Simulating complex quantum systems remains a significant challenge in modern physics, and neural quantum states (NQS) offer a promising approach, though current sampling methods often limit their practical application. Eimantas Ledinauskas and Egidijus Anisimovas, both from the Institute of Theoretical Physics and Astronomy at Vilnius University, alongside their colleagues, present a new sampling algorithm called Neural Importance Resampling (NIR) that overcomes many of these limitations. NIR combines the strengths of importance resampling with a separately trained autoregressive network, allowing for efficient and unbiased sampling without imposing restrictive architectural constraints on the NQS. This innovative method not only supports stable and scalable training, including for systems with multiple interacting states, but also demonstrably outperforms traditional Markov chain Monte Carlo methods and achieves results comparable to the highly accurate, yet computationally demanding, density matrix renormalization group technique, establishing NIR as a robust and versatile tool for variational NQS algorithms.
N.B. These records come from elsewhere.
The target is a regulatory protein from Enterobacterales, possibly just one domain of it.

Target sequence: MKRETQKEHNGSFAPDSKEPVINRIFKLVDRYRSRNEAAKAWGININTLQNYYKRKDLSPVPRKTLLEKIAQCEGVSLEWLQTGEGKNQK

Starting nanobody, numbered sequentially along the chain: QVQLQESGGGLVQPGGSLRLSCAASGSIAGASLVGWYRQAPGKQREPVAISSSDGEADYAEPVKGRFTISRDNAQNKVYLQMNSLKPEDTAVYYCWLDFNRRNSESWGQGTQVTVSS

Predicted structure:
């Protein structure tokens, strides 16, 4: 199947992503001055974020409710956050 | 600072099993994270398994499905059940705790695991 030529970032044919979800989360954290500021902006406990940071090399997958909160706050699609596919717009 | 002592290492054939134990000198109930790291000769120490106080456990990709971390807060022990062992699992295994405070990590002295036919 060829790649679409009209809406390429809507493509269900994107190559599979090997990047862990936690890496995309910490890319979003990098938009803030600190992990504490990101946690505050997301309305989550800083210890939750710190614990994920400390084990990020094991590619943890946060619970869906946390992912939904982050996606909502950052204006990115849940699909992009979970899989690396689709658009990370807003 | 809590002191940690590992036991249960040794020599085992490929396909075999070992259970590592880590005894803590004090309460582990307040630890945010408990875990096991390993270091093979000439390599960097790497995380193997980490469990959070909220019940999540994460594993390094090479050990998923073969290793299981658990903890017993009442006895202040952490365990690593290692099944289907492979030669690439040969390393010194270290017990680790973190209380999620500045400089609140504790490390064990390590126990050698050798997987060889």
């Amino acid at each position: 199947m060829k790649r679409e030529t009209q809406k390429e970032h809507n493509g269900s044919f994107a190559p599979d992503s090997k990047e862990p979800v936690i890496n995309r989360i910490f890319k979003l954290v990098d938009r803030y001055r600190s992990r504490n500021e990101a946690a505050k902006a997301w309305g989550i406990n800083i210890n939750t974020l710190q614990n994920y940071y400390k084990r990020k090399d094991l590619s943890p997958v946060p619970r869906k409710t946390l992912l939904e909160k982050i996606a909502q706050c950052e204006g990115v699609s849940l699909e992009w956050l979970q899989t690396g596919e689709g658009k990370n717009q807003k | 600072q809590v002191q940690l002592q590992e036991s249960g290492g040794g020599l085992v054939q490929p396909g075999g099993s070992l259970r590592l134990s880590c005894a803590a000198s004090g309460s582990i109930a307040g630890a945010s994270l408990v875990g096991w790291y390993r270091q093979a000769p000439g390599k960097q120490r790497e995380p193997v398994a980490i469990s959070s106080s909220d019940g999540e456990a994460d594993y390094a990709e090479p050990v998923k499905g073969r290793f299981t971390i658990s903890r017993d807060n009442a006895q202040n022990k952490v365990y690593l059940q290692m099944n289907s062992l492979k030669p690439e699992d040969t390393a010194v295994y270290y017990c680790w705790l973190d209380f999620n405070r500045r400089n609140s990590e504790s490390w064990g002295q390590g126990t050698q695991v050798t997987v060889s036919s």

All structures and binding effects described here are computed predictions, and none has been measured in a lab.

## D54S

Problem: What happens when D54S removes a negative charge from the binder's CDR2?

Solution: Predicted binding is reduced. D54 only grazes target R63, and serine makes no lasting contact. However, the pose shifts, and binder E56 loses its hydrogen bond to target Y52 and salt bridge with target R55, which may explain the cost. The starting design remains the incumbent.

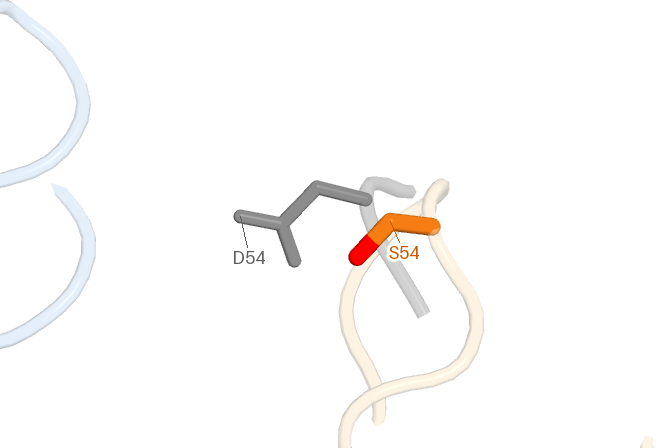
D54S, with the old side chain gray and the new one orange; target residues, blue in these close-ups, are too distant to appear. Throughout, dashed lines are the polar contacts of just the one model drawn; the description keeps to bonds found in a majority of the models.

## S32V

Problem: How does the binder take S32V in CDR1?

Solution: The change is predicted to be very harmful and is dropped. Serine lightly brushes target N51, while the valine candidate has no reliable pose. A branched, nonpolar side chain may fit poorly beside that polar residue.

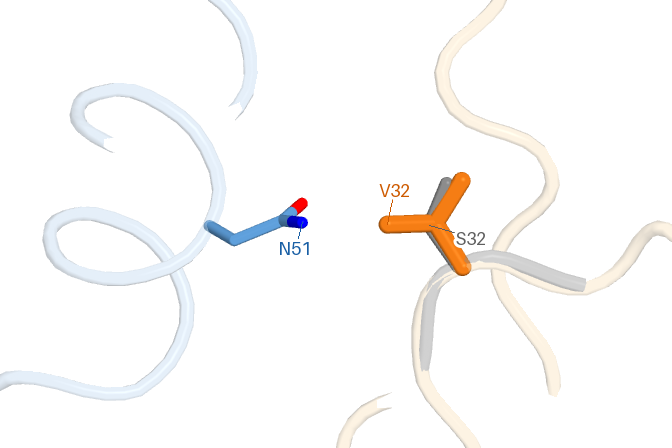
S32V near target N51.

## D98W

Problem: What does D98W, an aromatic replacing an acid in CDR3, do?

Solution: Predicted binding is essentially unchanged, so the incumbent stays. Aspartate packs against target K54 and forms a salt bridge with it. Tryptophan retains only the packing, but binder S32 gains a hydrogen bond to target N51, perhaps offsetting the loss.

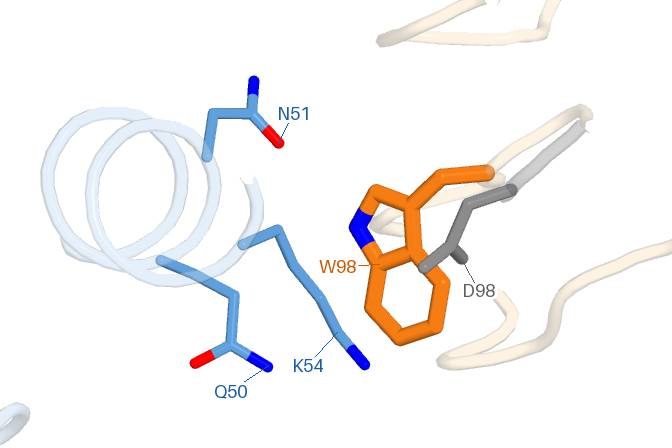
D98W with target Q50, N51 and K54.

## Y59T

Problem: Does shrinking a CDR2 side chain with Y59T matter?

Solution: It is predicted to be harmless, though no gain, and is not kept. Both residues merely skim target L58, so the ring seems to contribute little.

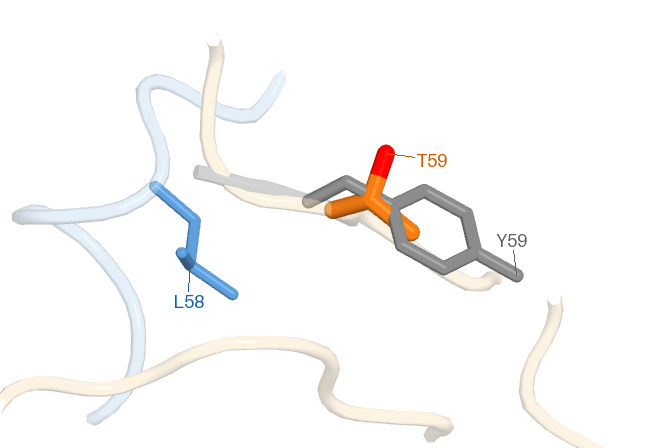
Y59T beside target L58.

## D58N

Markov chain Monte Carlo (MCMC) methods frequently suffer from slow processing and require careful manual adjustments, while autoregressive neural networks impose restrictions on the design of the networks themselves, hindering flexibility.

Neural Networks Simulate Quantum Many-Body Systems

Researchers are tackling the problem of simulating quantum systems, a notoriously difficult task for classical computers as system size increases. They explore using neural networks to represent the quantum state of a system, aiming to overcome the limitations of traditional methods. The method employs a variational approach, defining a parameterized quantum state using a neural network and then optimizing the parameters to minimize the system’s energy. The core innovation lies in the use of Neural Importance Sampling (NIS) within the variational optimization process. NIS improves the efficiency of Monte Carlo integration, better sampling the configuration space of the quantum system and leading to more accurate energy estimates and faster optimization.
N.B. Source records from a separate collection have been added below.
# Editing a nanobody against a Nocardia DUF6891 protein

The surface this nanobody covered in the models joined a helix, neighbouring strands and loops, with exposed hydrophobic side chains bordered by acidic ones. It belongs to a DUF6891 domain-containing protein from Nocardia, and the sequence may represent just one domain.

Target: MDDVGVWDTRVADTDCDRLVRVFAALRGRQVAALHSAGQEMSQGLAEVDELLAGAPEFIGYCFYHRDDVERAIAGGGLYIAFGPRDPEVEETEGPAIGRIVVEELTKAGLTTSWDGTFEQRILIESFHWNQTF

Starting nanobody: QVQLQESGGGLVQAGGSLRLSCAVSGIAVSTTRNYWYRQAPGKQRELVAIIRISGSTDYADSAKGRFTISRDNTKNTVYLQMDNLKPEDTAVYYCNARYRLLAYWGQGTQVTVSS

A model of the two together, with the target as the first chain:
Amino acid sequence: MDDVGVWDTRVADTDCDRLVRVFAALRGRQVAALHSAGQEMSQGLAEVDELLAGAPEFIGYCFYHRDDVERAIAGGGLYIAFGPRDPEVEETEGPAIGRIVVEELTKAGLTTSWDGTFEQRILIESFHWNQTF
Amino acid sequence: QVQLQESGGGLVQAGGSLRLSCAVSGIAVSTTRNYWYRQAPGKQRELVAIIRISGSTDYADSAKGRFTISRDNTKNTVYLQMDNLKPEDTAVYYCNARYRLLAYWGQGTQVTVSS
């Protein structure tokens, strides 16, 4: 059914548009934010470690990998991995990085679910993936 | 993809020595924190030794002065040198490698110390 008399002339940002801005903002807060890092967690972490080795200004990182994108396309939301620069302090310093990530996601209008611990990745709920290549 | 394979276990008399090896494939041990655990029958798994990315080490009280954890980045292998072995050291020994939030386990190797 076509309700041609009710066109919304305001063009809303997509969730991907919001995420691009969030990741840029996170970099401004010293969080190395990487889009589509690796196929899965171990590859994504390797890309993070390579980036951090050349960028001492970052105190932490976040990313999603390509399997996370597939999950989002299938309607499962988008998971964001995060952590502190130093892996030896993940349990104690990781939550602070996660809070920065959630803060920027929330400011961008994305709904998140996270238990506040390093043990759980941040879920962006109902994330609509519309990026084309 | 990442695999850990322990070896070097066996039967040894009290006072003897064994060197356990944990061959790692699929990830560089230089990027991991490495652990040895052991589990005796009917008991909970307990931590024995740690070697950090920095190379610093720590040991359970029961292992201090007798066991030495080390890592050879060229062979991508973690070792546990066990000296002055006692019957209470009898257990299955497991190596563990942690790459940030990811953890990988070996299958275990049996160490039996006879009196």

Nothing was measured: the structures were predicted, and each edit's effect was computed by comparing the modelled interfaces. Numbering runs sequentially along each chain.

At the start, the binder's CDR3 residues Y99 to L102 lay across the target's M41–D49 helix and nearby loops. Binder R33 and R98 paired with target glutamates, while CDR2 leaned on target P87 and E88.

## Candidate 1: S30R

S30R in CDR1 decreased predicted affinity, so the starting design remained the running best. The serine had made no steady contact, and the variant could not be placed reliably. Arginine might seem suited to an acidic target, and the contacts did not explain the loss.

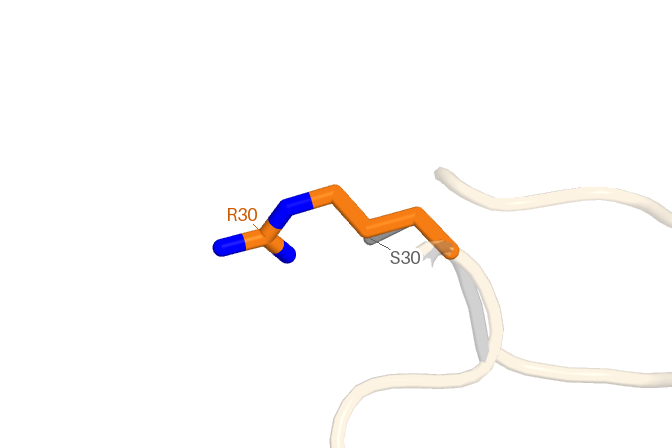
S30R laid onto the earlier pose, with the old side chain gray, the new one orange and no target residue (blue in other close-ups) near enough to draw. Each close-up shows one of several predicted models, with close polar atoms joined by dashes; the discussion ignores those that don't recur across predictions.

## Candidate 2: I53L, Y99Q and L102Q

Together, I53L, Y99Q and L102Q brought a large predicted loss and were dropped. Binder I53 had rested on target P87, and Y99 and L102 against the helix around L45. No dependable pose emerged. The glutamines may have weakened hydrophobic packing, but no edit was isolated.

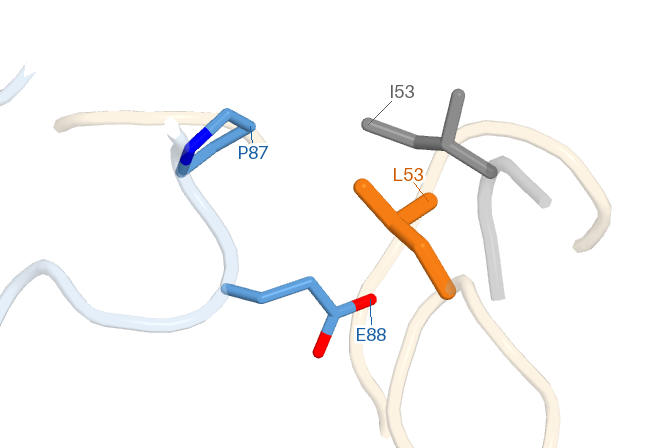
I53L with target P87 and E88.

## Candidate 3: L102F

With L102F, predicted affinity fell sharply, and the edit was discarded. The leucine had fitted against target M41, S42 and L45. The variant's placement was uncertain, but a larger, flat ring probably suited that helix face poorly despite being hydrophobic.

The authors address limitations of existing neural network quantum state methods, such as slow convergence and difficulty scaling to larger systems, by presenting NIS as a way to mitigate these problems. The method details how NIS is integrated into the neural network quantum state framework, defining a proposal distribution using the neural network and then reweighting samples to obtain a more accurate estimate of the expectation value. This advancement addresses limitations found in existing methods like Markov chain Monte Carlo (MCMC) and autoregressive neural networks, both commonly used to represent and explore the behavior of these systems. Traditional MCMC methods often struggle with slow processing and require careful manual adjustments, while autoregressive networks impose restrictions on the design of the neural networks themselves, hindering flexibility. NIR overcomes these challenges by combining importance resampling with a dedicated neural network trained to accurately predict the probability distribution of the quantum state.

This approach allows for efficient and unbiased sampling without the architectural constraints of autoregressive methods, and reduces the need for manual tuning required by MCMC. The method proves particularly effective when seeking multiple low-energy states simultaneously, a task made easier by its compatibility with complex, multi-state wave functions. In tests on a challenging two-dimensional quantum model, NIR demonstrably outperformed MCMC, achieving more reliable results in difficult scenarios. Furthermore, NIR’s performance was competitive with the highly regarded density matrix renormalization group (DMRG) method, a benchmark for accuracy in this field. This decoupling of the sampling process from the network architecture overcomes key drawbacks of existing methods, particularly in complex systems. Demonstrated on the two-dimensional transverse-field Ising model, NIR achieves stable training even in challenging regimes where MCMC methods struggle, and yields results comparable to the more established density matrix renormalization group (DMRG) methods. These findings establish NIR as a robust and scalable alternative for sampling within variational neural quantum state algorithms, especially when dealing with multi-state systems. The authors acknowledge that, like other methods, NIR’s performance is influenced by the specific parameters of the system being studied. Future work could explore the application of NIR to a wider range of physical models and investigate its potential for further optimization and scalability.